### ASSIGNMENT
Using the records below, output the stretch that opens with the line containing "## Heavy-chain p.Trp52Phe" and closes with the line containing "Result: A predicted", exactly and including both lines, with nothing more.

### MATERIAL TO PROCESS
--- START ---

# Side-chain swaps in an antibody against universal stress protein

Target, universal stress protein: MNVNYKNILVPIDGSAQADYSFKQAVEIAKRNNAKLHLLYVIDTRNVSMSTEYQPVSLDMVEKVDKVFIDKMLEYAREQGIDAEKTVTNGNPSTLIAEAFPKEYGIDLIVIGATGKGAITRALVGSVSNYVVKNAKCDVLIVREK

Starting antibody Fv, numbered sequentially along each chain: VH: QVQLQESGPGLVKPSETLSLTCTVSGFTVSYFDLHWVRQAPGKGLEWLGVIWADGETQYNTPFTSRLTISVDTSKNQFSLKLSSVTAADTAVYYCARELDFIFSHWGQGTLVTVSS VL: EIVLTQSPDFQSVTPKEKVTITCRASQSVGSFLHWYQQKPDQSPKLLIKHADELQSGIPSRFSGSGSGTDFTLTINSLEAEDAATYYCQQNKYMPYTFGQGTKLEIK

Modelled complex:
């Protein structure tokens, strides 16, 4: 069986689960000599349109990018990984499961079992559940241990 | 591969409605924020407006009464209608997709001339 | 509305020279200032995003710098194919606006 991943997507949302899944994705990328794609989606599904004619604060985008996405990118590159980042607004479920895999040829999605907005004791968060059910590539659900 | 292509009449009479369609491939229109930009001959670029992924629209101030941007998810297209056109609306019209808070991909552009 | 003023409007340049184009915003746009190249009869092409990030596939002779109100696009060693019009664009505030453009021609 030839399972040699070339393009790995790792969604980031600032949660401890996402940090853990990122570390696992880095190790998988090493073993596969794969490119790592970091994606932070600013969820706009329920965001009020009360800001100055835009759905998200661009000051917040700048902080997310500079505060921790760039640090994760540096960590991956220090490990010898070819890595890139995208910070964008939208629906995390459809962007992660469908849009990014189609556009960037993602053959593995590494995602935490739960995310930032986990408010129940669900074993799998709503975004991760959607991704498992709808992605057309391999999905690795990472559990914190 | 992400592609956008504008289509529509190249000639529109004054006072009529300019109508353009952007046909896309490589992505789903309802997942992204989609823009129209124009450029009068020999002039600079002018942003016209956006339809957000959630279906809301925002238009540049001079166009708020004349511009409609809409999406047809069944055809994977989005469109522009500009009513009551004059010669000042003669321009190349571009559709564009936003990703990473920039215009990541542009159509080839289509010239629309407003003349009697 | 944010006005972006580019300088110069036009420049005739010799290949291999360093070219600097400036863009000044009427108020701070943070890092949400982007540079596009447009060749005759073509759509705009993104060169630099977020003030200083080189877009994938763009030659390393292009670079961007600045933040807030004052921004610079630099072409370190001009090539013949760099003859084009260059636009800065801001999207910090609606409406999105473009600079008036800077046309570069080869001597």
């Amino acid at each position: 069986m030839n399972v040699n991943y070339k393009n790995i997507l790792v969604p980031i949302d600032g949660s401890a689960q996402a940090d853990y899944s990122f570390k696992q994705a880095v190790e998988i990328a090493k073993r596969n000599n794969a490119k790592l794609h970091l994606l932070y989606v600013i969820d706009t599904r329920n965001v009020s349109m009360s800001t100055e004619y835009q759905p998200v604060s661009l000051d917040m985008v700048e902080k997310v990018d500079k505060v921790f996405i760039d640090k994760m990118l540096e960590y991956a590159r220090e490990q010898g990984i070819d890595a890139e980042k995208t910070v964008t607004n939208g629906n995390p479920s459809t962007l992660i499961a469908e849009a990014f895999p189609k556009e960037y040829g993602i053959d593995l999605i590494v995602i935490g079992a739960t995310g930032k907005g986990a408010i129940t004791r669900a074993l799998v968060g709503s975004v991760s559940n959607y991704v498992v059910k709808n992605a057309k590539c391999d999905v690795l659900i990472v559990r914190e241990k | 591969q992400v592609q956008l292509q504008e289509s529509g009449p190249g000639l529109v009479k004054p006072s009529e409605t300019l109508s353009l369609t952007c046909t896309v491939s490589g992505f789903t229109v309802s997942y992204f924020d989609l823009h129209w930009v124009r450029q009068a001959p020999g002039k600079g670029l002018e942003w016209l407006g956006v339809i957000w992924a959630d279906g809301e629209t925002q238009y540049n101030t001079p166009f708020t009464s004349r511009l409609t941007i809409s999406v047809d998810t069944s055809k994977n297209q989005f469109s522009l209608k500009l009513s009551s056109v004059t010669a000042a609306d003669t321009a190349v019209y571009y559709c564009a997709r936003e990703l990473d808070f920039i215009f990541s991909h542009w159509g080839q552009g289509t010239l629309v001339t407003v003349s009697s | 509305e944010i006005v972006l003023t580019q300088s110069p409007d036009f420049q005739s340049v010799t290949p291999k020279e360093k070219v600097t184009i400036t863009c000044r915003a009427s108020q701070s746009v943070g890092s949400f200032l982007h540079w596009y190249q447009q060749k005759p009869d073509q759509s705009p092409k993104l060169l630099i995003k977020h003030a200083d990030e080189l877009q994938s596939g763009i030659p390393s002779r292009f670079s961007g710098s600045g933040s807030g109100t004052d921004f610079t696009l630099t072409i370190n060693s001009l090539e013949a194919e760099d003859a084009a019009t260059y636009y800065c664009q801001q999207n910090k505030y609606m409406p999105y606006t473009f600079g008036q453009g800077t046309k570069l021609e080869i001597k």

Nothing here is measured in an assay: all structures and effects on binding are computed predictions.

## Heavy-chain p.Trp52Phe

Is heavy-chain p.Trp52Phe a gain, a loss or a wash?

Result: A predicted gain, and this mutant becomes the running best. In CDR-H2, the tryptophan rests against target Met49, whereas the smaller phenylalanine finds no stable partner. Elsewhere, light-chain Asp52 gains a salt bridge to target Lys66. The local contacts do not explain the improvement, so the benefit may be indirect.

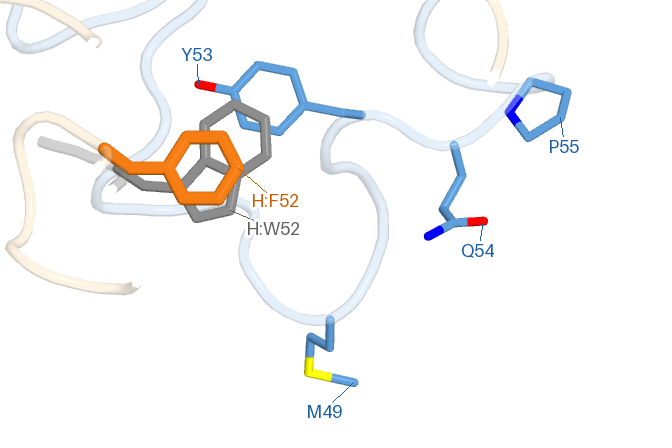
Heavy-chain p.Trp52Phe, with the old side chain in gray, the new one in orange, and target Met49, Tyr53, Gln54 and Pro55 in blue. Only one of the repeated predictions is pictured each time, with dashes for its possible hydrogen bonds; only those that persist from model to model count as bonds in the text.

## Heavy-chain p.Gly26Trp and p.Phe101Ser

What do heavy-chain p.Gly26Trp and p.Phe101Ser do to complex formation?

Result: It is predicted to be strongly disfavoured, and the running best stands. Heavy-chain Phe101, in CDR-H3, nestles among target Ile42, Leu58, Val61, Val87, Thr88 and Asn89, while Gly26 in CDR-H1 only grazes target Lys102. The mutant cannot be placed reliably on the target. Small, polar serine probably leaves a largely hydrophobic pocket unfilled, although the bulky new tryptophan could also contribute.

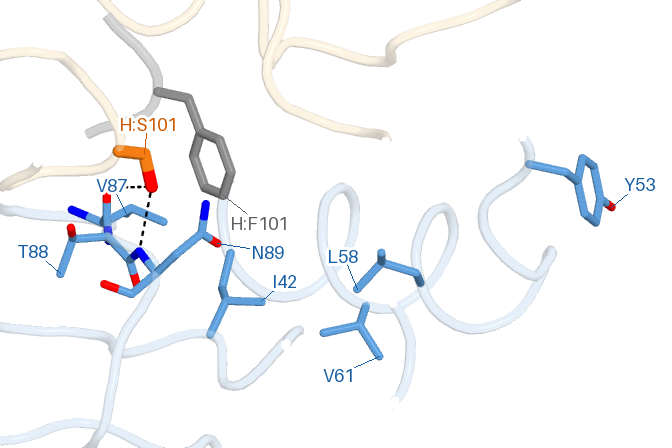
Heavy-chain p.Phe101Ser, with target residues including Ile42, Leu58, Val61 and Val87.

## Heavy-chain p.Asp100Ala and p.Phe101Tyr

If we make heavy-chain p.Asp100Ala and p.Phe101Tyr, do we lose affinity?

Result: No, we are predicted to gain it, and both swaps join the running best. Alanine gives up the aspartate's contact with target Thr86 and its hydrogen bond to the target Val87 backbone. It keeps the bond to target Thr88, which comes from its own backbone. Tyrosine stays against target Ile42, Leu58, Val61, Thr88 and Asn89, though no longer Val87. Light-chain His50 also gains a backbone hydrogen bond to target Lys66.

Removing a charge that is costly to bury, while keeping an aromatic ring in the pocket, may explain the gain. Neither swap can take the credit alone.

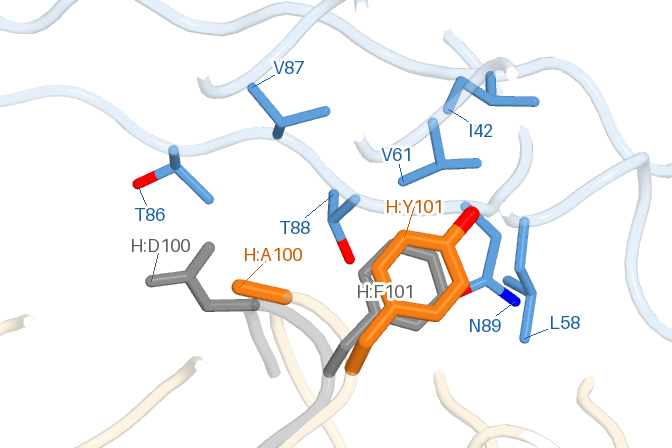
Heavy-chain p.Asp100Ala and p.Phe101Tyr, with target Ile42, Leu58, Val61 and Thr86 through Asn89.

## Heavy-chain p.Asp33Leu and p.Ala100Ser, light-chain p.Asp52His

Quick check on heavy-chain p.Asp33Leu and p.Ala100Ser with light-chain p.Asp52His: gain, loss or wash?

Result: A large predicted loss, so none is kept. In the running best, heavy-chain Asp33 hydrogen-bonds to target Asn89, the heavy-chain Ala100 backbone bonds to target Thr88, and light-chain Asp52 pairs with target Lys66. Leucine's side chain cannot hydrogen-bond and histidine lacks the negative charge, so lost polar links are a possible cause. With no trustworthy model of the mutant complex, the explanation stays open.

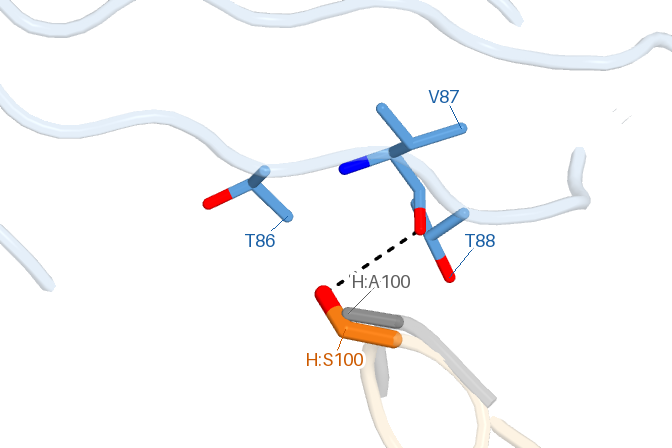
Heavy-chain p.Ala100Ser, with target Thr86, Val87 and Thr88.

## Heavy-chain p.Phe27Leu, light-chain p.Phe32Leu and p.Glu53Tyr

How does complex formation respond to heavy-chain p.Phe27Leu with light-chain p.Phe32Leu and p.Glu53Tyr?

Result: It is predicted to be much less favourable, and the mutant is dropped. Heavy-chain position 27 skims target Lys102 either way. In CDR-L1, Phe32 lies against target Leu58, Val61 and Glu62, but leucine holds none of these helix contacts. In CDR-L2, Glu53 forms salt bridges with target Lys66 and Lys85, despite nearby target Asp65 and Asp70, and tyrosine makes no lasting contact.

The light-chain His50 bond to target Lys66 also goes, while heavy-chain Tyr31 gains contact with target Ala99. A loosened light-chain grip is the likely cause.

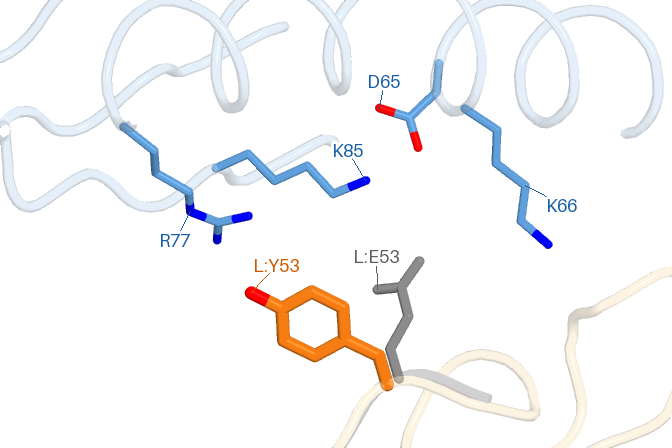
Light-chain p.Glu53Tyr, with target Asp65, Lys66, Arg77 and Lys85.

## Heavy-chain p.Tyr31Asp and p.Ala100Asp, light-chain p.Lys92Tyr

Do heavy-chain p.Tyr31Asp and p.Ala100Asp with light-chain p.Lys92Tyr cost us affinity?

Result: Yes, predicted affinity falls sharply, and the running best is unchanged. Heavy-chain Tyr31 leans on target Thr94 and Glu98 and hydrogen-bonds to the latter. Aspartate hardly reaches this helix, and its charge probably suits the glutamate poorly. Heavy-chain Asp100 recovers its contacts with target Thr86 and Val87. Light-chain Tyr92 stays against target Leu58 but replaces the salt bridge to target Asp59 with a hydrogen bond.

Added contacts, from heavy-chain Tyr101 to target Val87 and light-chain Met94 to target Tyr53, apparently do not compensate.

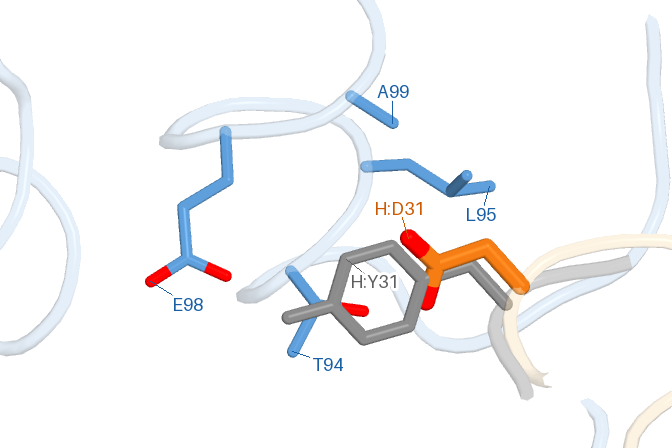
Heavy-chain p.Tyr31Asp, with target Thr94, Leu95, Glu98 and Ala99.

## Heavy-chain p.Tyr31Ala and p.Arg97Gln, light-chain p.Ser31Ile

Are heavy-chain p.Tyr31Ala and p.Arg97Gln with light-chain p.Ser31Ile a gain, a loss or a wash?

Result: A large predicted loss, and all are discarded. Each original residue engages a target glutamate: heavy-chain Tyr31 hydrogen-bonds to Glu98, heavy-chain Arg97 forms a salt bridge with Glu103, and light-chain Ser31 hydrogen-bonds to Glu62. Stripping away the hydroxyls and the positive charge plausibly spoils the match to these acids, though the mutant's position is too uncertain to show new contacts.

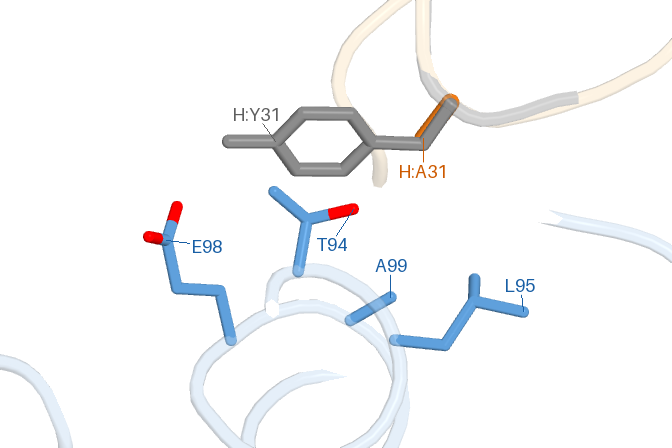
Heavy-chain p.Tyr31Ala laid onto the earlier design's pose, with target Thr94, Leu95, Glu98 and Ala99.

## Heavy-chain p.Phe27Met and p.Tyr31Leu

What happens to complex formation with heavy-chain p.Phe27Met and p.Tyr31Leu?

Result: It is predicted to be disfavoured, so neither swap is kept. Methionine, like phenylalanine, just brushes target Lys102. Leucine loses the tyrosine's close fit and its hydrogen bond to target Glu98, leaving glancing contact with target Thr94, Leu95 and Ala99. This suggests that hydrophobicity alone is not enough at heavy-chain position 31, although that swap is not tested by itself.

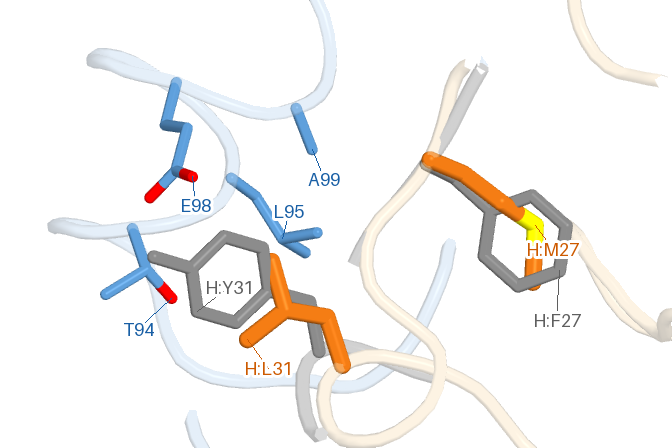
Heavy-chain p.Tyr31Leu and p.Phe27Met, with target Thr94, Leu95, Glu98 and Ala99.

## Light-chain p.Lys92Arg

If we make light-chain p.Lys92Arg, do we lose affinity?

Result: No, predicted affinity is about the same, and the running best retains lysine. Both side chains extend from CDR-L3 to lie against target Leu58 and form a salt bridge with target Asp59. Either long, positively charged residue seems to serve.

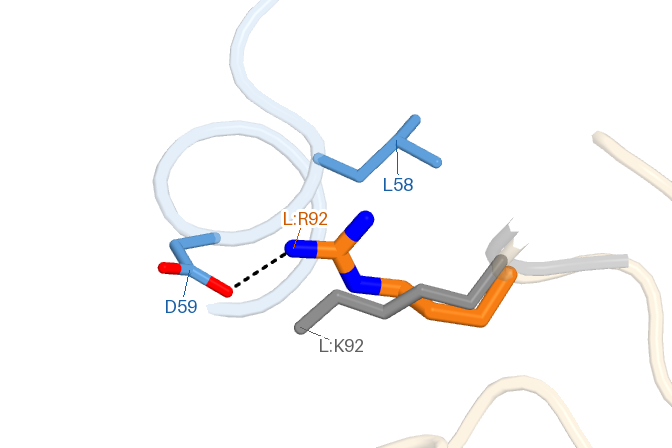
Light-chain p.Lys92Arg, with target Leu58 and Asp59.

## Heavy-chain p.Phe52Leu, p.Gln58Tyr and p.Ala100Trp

--- END ---

### RESPONSE TO THE TASK
## Heavy-chain p.Trp52Phe

Is heavy-chain p.Trp52Phe a gain, a loss or a wash?

Result: A predicted gain, and this mutant becomes the running best. In CDR-H2, the tryptophan rests against target Met49, whereas the smaller phenylalanine finds no stable partner. Elsewhere, light-chain Asp52 gains a salt bridge to target Lys66. The local contacts do not explain the improvement, so the benefit may be indirect.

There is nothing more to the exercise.